(Recorded data)
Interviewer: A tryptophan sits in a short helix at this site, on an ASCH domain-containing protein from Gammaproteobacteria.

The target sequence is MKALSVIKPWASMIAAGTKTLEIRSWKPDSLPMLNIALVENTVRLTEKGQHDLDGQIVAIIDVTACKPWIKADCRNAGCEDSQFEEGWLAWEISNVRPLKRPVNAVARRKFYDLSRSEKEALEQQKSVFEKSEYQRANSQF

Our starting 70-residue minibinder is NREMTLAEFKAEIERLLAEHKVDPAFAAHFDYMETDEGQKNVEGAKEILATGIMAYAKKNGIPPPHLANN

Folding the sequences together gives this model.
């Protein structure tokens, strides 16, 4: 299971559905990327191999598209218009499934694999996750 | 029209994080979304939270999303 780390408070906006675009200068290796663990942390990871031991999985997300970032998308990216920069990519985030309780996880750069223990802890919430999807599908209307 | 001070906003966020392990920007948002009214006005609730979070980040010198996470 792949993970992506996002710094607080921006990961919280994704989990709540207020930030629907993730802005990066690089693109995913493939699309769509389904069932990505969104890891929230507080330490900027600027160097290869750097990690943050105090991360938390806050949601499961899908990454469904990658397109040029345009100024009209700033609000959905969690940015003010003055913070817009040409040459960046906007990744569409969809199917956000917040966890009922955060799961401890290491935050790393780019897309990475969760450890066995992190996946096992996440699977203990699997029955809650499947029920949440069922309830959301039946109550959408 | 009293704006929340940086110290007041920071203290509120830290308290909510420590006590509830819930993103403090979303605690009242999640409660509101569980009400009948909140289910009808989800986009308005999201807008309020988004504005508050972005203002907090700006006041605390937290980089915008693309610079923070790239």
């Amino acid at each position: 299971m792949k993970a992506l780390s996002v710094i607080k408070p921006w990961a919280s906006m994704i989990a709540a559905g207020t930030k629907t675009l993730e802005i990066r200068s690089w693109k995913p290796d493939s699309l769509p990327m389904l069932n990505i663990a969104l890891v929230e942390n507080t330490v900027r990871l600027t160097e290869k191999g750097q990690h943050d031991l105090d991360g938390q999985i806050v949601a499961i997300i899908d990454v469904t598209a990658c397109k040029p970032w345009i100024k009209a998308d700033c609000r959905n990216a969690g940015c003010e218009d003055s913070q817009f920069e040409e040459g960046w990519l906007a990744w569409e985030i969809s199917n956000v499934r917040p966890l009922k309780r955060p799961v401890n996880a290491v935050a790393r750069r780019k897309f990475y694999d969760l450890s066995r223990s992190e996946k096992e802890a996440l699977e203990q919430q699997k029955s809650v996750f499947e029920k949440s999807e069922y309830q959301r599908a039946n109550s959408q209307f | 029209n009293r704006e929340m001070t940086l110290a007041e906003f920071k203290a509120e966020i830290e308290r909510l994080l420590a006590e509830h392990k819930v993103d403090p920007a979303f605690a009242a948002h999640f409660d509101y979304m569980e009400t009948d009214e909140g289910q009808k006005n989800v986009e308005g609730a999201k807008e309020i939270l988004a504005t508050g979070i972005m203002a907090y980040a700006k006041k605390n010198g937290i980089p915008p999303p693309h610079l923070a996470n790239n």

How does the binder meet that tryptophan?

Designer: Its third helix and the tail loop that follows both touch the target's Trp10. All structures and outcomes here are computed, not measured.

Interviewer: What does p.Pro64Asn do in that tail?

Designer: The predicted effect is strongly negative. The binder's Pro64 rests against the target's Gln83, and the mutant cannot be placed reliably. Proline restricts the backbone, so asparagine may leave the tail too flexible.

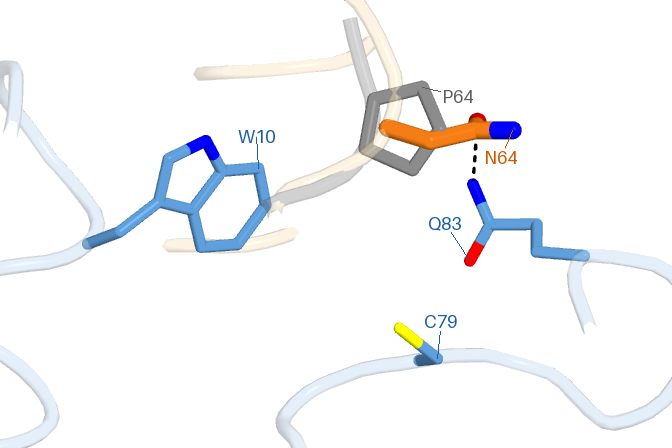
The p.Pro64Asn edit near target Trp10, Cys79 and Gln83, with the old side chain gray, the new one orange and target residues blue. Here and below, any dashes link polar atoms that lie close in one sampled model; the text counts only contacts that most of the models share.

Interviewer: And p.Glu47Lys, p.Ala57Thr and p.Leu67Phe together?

Instructions for the task: Could you copy every line from the records that mentions the word "does"?

Exercise answer:
How does the binder meet that tryptophan?
Interviewer: What does p.Pro64Asn do in that tail?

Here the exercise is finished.